Kraaijenhof agrees that marathon success has long been associated with East Africans, but says research between comparable runners from Kenya and Denmark found no discernable differences. “So, can environment play a part? Yes,” he says.
“There are Kenyan children who run miles to school, the altitude training is good and they want to get rich as runners. But Paul Tergat (marathon world record holder from 2003-7) came from a middle-class background and went to school in a Mercedes.”
The man who took Tergat’s crown, Ethiopian former world record holder, Haile Gebrselassie (whose own 2:03:59 was recently bettered by the 2:03:38 of Kenya’s Patrick Makau), has no doubts that “a sub two-hour marathon will need 20 to 25 years but it will definitely happen,” he told the BBC earlier this year.
But US marathon expert Glenn Latimer disagrees: “Gebrselassie looks magnificent through 22 miles then his body starts to break down. You can see the strain. I don’t see a sub two-hour happening in a long, long time.”
“Records still give meaning to sport and we still need them, but they will become harder to achieve,” says Ivo van Hilvoorde, a lecturer at the School of Human Movement and Sport in Zwolle, The Netherlands. Otten agrees. “We are reaching the final limits of the human body,” he says. “And we are reaching a plateau with training and nutrition. But we will always manage to keep things exciting even if it’s about measuring time better and future records are reduced by thousandths of a second.”
But there remains scope for more in the water. “I expect to see a few world records for swimming broken in next year’s Olympics,” says trainer, scientist and performance researcher Roald van der Vliet. “Compared to track and field we have still not reached the peak of what is humanly possible in swimming.”
Van der Vliet works at InnoSportLab in De Tongelreep, the Eindhoven training centre for the Dutch national team. “Technology is evolving all the time which allows us to improve every factor of a swimmer,” he says.
Constantly improved monitoring reveals the gains that can be made by the slightest change of hand angle or the timing of a butterfly kick and then applied to individual body types.
“We are also developing a better understanding of the body type that makes a record-breaking swimmer,” explains Van der Vliet. “And this will help us identify the record-breakers of the future.”
The expert believes huge improvements will also be made in the area of improving psychological strength, nutritional developments or better costume fabric. “The 100 metres and marathon are probably at the peak of their evolution – after all they have been around for a long time – but swimming offers more scope.”

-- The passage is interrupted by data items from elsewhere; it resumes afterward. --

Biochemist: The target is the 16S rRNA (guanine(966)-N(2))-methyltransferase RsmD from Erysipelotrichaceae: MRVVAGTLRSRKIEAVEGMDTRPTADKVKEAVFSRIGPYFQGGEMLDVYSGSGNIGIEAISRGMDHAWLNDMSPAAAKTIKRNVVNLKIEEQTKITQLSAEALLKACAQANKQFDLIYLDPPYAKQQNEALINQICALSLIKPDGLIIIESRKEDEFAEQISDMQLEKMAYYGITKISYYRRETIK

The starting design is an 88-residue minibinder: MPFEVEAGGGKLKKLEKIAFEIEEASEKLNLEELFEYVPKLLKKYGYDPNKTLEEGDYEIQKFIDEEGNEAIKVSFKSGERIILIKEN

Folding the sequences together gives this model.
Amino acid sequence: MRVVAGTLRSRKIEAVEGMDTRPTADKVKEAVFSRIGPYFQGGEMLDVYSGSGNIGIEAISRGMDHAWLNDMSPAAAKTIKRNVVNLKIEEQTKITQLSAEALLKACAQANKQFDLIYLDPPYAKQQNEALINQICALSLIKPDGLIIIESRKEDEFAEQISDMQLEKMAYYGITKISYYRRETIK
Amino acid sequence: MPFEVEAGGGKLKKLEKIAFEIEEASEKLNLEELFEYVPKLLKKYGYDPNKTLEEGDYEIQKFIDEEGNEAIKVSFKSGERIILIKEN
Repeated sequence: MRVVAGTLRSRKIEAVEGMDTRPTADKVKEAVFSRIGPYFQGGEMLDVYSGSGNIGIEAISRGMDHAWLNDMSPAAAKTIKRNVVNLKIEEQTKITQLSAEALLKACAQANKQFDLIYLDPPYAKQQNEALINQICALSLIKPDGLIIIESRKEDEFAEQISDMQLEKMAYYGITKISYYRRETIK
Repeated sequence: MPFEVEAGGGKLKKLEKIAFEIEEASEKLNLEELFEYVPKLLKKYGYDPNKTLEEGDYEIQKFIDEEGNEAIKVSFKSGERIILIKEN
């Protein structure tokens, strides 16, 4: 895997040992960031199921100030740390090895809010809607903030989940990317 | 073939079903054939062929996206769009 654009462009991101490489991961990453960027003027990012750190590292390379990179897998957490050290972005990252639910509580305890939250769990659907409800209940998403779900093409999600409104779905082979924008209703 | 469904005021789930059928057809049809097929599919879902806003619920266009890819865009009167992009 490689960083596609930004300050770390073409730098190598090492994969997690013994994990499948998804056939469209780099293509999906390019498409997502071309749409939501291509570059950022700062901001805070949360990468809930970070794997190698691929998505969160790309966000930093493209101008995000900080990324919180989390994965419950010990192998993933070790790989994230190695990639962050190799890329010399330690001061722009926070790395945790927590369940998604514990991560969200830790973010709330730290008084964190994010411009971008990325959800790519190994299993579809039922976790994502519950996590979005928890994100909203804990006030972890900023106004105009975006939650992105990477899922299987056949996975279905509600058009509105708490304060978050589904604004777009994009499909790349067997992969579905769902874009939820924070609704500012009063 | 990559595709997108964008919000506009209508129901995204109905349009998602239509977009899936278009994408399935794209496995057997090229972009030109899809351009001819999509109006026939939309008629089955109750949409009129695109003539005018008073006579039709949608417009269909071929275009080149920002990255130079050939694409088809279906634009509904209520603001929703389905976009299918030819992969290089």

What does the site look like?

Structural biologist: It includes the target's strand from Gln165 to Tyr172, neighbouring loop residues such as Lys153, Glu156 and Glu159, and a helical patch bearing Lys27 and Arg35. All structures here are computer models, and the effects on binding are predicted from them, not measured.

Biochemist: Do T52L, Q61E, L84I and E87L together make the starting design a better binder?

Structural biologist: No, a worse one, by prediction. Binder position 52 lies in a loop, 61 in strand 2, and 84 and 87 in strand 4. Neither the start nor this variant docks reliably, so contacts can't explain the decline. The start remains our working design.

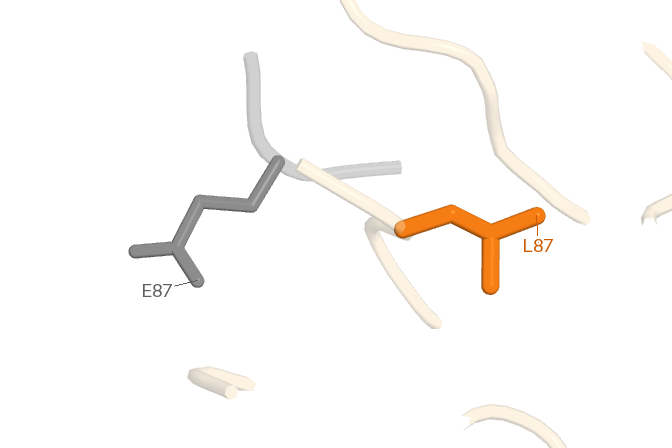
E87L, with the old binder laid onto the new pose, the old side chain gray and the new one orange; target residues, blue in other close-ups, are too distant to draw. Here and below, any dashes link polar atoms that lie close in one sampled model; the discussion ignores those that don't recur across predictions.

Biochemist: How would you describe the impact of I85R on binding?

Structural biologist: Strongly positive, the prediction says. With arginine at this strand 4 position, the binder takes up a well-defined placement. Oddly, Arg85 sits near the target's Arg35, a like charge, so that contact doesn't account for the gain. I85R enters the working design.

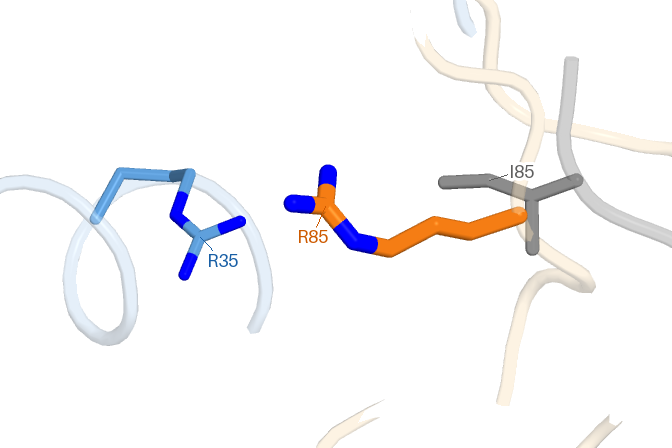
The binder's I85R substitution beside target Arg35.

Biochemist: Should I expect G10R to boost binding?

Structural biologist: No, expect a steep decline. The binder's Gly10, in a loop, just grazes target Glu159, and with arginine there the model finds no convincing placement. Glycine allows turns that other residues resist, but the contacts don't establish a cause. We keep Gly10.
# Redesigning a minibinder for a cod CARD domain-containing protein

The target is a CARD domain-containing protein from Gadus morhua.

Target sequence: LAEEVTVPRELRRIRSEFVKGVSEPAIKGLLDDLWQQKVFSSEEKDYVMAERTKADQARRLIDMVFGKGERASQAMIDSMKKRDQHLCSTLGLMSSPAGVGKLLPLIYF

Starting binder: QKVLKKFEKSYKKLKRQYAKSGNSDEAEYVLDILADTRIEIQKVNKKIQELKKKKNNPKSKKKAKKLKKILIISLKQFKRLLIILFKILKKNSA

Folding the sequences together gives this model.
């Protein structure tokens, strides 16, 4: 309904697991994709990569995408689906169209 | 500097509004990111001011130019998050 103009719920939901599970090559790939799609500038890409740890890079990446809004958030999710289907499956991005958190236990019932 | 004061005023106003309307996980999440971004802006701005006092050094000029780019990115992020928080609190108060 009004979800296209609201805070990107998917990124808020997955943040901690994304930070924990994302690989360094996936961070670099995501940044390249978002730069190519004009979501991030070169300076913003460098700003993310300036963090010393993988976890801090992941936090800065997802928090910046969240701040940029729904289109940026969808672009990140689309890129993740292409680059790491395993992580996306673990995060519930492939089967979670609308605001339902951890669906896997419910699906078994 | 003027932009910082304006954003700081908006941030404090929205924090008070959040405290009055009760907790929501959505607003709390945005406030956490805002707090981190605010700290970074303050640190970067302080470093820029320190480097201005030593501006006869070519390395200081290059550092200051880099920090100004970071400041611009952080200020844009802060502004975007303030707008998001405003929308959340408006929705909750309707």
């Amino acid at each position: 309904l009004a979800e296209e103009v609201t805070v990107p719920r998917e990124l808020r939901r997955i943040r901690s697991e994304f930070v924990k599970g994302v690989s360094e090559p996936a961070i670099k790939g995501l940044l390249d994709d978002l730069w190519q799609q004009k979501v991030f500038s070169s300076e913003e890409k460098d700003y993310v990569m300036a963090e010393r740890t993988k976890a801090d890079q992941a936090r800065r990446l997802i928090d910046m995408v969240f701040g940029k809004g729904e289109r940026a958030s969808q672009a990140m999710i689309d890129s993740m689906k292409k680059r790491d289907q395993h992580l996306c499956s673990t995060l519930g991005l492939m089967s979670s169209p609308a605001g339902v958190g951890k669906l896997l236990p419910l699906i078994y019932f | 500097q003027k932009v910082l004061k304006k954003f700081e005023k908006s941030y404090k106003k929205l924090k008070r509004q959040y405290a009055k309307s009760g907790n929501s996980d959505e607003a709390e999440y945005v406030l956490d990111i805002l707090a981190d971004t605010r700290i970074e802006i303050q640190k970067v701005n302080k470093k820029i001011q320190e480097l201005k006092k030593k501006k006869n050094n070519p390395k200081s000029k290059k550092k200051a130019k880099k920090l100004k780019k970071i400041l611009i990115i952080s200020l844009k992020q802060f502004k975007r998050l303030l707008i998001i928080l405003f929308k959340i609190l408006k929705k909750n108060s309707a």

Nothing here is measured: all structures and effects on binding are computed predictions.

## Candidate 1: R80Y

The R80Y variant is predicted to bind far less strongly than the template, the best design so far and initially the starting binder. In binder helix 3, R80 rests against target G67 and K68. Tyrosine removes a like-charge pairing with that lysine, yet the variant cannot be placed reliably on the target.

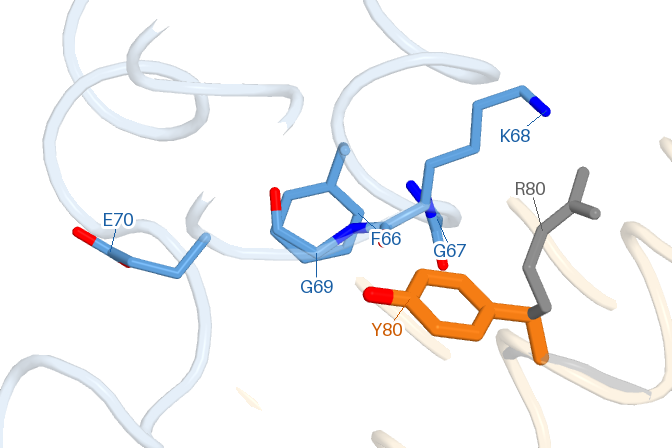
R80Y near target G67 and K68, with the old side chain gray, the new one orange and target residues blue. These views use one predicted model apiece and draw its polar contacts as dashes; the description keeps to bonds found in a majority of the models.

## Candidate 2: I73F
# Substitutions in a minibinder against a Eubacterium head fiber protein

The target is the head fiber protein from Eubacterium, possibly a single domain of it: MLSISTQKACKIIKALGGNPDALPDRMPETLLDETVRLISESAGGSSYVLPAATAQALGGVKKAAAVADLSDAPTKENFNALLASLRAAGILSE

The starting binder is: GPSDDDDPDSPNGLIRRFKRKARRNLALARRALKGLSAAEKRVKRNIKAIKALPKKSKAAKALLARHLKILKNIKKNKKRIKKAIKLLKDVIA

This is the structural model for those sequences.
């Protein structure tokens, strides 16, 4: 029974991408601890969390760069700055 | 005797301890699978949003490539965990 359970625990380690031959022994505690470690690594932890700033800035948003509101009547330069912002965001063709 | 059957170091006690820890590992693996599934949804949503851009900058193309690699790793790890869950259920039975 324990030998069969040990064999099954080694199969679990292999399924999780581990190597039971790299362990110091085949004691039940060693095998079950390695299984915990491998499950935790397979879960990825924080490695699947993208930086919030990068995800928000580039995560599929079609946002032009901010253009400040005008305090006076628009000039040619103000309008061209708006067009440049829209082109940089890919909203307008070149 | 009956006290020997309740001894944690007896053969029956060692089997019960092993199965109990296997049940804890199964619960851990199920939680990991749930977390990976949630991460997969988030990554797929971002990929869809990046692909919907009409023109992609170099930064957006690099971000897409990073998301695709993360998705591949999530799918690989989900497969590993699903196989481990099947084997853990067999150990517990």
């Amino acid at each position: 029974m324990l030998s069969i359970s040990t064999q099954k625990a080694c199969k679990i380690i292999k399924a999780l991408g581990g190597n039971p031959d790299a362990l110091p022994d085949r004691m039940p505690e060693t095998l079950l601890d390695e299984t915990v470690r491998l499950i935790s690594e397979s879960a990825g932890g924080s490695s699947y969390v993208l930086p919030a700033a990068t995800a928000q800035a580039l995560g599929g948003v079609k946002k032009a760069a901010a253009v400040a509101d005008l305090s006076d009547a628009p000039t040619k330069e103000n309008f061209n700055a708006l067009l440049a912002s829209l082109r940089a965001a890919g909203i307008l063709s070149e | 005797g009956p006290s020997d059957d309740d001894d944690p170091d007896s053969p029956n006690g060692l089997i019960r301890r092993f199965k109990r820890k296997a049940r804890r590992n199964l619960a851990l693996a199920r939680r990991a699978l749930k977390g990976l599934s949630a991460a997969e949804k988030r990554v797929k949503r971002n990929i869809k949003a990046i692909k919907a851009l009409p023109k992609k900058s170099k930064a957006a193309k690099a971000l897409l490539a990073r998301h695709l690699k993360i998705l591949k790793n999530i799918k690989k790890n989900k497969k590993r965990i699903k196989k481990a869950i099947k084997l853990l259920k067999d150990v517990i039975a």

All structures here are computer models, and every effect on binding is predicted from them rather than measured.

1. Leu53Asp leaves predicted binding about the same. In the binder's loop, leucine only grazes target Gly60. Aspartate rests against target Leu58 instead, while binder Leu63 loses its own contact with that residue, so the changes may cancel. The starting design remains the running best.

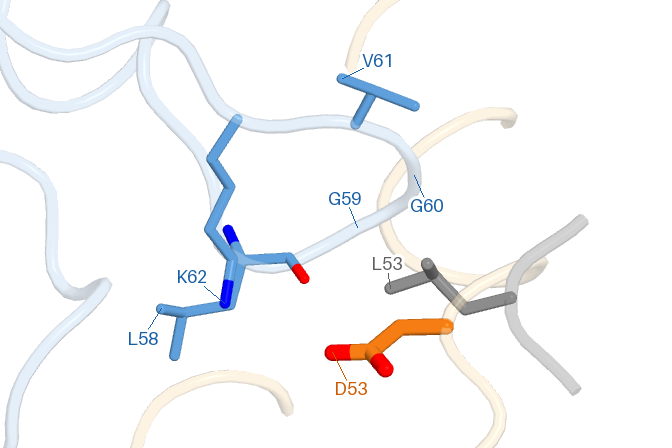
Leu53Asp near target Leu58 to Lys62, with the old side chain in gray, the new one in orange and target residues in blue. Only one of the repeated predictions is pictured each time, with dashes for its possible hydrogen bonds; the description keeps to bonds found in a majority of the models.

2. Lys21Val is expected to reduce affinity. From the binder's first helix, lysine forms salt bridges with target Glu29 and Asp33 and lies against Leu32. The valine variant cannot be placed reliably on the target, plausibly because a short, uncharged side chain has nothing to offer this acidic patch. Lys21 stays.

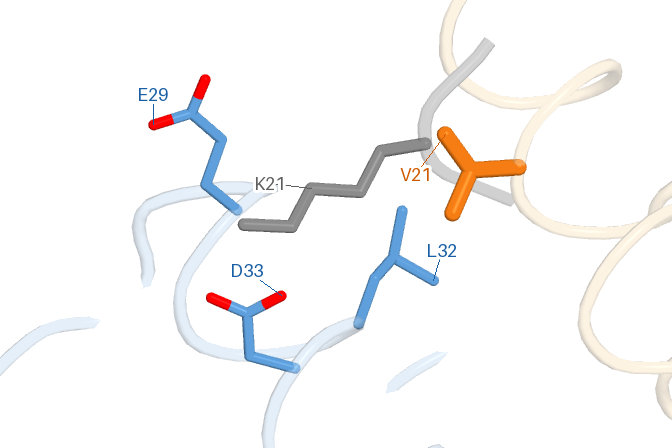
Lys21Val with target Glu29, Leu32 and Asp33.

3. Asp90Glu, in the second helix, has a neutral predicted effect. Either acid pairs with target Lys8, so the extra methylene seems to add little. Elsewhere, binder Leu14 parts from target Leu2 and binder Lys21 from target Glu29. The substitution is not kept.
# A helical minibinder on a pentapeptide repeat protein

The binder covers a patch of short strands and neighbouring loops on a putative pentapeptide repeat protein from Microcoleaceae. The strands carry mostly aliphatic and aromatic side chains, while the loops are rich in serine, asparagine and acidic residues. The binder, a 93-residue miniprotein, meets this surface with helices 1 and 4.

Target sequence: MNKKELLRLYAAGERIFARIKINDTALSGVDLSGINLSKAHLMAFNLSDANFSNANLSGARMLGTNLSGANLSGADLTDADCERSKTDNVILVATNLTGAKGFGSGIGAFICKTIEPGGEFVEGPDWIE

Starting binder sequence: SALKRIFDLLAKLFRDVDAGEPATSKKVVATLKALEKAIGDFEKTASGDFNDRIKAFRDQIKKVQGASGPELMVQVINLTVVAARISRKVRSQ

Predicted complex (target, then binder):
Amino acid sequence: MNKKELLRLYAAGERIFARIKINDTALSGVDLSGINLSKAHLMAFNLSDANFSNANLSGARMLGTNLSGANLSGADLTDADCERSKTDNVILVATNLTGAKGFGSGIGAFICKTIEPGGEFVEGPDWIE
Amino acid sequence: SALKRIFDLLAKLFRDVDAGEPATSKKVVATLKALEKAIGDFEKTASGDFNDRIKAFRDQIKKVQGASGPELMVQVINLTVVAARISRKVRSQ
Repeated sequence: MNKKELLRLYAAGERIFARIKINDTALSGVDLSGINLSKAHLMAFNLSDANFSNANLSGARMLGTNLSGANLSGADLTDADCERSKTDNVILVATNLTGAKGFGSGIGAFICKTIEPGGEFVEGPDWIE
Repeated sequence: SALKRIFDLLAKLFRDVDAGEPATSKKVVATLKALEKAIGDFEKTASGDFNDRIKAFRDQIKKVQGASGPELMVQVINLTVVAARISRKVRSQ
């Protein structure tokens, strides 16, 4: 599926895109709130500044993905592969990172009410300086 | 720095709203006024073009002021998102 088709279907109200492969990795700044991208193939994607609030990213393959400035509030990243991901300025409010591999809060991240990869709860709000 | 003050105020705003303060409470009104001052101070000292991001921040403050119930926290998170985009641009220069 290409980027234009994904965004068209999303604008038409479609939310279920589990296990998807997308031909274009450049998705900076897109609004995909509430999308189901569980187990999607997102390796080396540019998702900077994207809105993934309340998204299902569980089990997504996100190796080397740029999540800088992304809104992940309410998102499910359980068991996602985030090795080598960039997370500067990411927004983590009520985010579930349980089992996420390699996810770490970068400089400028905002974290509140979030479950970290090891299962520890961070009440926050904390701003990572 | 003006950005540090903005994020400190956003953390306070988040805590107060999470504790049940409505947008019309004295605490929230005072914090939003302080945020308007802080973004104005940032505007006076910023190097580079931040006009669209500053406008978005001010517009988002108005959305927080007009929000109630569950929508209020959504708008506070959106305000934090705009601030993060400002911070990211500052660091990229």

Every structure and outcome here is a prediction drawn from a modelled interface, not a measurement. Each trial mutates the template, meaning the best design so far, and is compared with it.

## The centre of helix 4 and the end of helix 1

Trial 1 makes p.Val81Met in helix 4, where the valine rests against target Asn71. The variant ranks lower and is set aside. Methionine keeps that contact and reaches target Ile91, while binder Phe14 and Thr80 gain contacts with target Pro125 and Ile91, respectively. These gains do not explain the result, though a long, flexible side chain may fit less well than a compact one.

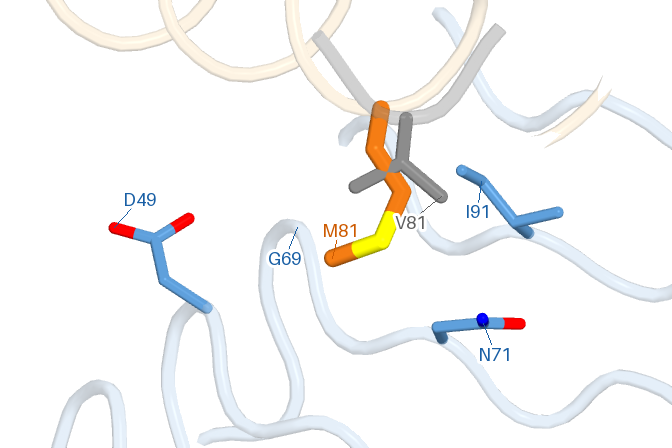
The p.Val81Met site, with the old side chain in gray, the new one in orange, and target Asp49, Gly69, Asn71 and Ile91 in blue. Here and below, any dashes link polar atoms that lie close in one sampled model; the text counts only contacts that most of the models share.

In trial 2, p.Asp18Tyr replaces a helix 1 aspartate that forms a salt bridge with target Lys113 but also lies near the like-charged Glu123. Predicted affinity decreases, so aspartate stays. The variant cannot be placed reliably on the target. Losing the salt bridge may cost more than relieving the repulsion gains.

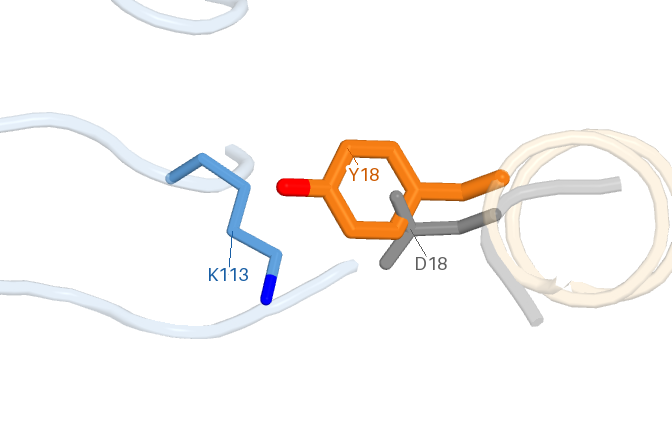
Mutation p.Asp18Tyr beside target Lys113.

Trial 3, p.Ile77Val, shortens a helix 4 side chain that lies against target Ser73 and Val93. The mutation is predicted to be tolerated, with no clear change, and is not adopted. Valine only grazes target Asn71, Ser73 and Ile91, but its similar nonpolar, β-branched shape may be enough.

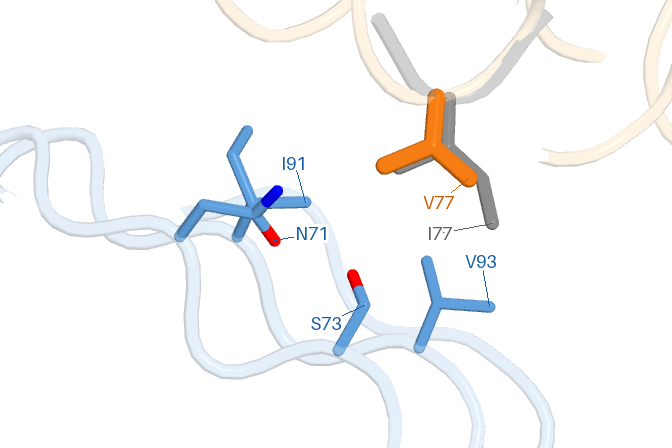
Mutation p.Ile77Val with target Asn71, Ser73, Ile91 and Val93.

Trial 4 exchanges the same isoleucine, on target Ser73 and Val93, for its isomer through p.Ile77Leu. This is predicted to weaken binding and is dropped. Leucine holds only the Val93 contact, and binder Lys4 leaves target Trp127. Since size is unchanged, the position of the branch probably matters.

At the 2012 Olympics, he anticipates records falling in the 200-metre medley, the 1,500-metre freestyle and 100 metres and the women’s 800-metre freestyle and 200-metre backstroke women and possibly the 400-metres men’s freestyle.
Only time will tell if the 100 metres and marathon records tumble too.
Bionic men?
“A marathon will eventually be run within two hours and 100 metres within nine seconds. I think we have a conservative view of what the body can achieve and we don’t know what medicine can achieve,” says Ivo van Hilvoorde, lecturer at the School of Human Movement & Sport in Zwolle. But surely tinkering with an athlete’s body is an unsporting way to achieve new records? “We are becoming more liberal and it may be something we will have to consider in future. In the past it used to be unsporting to be paid or even to train,” says Van Hilvoorde.
And it’s not all science fiction. Thanks to his prosthetic blades Oscar Pistorius is an undeniably powerful runner, but should he be allowed to compete against ‘able-bodied’ people? “Tiger Woods had laser surgery for his eyes, baseball players have shoulder muscles strengthened,” says Kraaijenhof. “After tendon surgery I ran better… should a man with a titanium arm take part in an arm-wrestling competition? These are questions we will have to address in the future.”